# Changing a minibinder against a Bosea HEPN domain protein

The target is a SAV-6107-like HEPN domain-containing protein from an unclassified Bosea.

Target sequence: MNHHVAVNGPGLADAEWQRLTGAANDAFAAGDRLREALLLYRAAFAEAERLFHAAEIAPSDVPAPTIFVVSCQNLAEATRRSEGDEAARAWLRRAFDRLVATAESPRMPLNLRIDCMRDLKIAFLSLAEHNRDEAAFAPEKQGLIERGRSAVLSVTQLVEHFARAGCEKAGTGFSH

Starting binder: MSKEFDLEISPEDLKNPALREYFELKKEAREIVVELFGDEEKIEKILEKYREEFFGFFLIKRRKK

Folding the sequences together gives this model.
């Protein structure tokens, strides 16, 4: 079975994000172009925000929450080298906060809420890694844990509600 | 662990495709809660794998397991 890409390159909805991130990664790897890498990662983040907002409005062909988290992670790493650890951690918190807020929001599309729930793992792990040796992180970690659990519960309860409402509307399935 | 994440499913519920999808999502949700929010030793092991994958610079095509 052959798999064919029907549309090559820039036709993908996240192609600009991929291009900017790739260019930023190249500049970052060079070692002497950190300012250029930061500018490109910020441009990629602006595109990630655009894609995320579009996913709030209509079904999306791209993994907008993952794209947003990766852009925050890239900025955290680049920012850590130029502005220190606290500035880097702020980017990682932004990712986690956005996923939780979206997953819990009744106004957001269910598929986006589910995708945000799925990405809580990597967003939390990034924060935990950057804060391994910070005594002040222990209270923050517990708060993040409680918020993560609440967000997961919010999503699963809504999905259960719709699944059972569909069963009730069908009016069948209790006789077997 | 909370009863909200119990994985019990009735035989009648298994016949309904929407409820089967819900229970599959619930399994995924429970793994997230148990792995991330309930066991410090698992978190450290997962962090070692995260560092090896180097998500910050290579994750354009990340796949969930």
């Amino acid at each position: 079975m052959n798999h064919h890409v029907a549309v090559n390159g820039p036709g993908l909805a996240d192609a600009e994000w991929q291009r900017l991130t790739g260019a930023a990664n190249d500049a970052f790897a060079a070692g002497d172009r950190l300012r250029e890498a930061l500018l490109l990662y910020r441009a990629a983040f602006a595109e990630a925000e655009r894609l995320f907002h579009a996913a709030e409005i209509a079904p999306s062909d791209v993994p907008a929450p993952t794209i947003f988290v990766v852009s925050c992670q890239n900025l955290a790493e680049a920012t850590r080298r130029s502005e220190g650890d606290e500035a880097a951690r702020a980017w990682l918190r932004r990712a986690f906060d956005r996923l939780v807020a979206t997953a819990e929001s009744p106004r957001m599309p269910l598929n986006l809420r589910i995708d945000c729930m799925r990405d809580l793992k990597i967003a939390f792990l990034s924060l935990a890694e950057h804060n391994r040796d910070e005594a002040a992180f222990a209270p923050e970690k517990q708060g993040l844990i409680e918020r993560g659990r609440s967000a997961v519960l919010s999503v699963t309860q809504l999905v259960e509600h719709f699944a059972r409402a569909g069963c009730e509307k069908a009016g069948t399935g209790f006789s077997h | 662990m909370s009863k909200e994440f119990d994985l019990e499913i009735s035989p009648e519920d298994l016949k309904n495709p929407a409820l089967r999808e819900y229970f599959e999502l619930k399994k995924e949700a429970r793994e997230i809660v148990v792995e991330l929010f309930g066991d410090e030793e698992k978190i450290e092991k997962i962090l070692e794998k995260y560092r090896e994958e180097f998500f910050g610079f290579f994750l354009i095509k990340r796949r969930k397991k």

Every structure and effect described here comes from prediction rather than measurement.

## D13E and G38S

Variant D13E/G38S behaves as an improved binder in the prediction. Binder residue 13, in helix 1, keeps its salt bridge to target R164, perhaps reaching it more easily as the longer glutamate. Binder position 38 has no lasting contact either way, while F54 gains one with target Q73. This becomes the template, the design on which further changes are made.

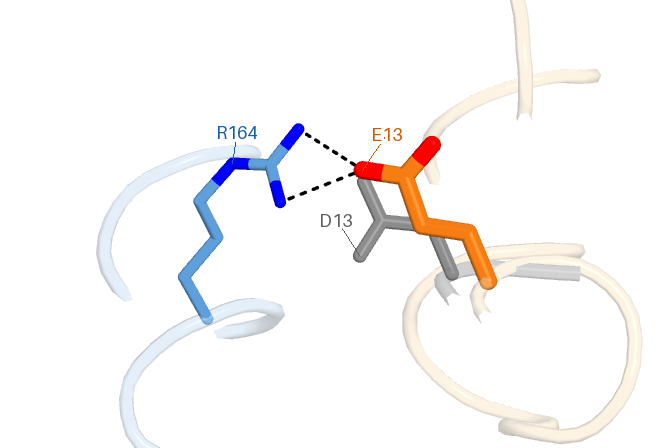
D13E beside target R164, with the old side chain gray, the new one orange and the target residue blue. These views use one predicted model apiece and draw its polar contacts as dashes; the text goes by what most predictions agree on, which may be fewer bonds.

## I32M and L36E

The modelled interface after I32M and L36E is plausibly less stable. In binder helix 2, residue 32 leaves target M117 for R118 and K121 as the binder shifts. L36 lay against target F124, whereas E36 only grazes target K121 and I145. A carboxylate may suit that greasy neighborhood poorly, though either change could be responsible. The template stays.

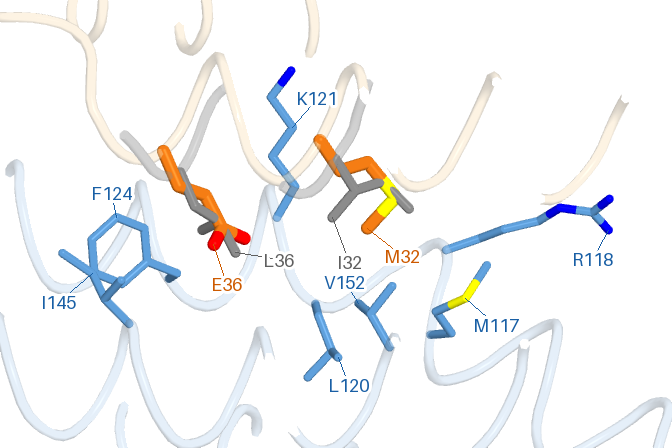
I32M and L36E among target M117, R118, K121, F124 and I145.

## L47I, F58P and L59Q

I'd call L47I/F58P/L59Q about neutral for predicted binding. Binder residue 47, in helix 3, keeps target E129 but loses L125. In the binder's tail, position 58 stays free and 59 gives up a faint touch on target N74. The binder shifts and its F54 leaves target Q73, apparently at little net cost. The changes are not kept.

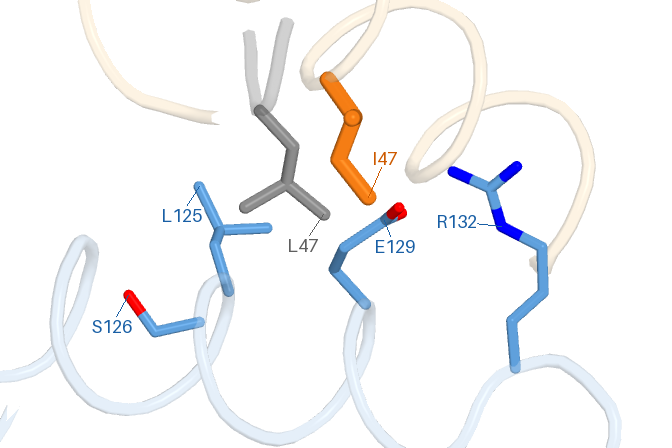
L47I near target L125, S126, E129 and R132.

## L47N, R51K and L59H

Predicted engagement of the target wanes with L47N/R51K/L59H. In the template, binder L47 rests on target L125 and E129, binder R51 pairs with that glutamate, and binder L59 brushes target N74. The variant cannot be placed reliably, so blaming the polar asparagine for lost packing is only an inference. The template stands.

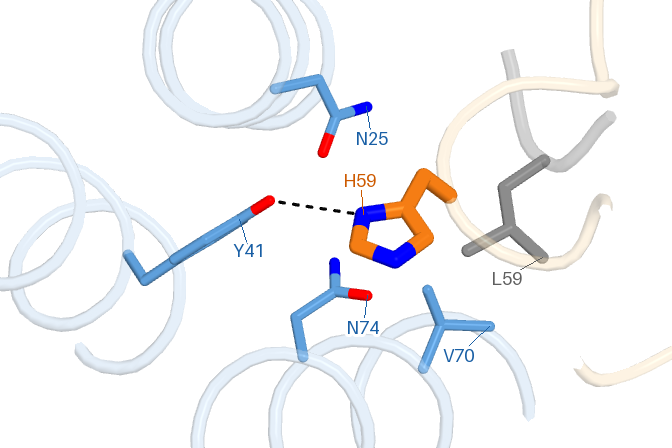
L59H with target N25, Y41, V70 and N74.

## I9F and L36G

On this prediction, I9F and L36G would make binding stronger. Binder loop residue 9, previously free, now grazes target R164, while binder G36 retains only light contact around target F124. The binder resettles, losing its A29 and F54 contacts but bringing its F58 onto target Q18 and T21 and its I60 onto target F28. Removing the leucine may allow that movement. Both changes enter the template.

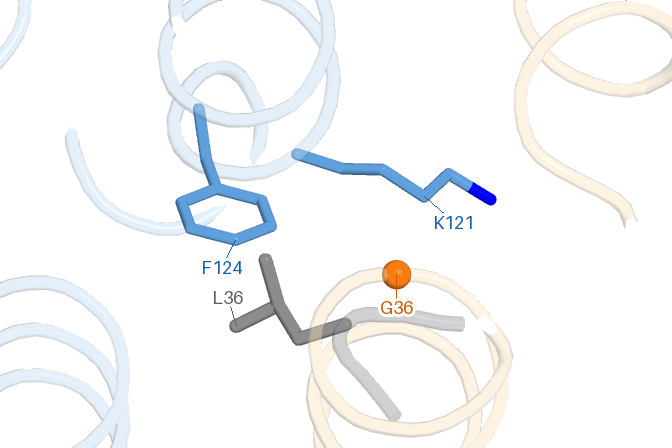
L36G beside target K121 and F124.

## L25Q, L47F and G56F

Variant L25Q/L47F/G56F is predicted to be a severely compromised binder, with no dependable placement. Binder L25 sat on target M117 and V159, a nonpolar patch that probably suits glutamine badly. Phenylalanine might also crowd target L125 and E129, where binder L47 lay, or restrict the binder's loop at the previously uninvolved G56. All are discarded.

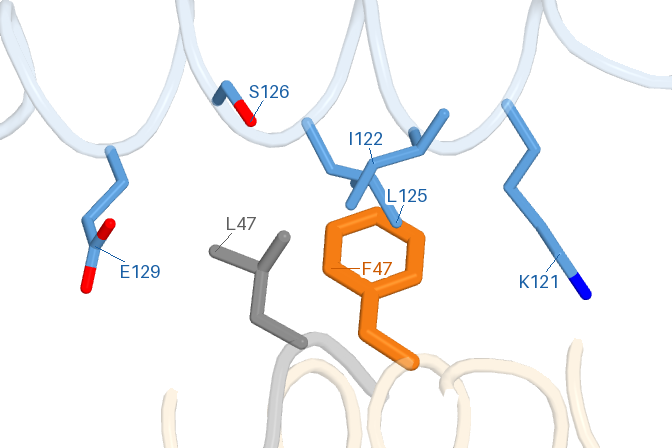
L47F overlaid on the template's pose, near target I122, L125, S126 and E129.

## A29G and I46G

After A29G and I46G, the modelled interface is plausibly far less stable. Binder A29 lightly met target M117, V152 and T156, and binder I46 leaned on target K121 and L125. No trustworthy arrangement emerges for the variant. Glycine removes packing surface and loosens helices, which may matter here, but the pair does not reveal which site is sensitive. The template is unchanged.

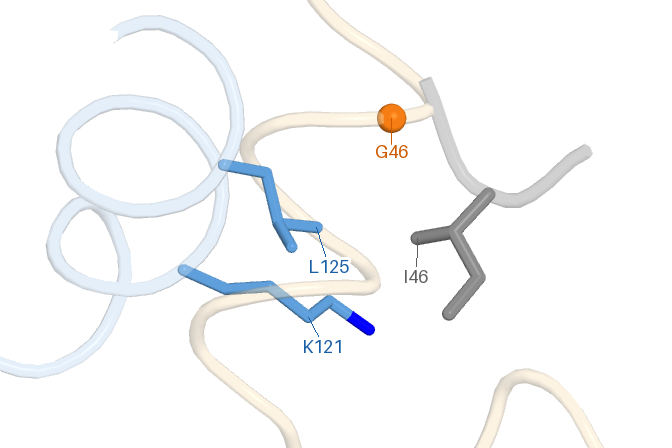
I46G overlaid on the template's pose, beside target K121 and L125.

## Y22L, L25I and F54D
# # # #
* _Exercise description_
Only the lines above from the line containing "I32M and L36E among" through the line containing "## L47I, F58P and L59Q" should be retyped, exactly and with both ends included.

* _Solution for this exercise_
I32M and L36E among target M117, R118, K121, F124 and I145.

## L47I, F58P and L59Q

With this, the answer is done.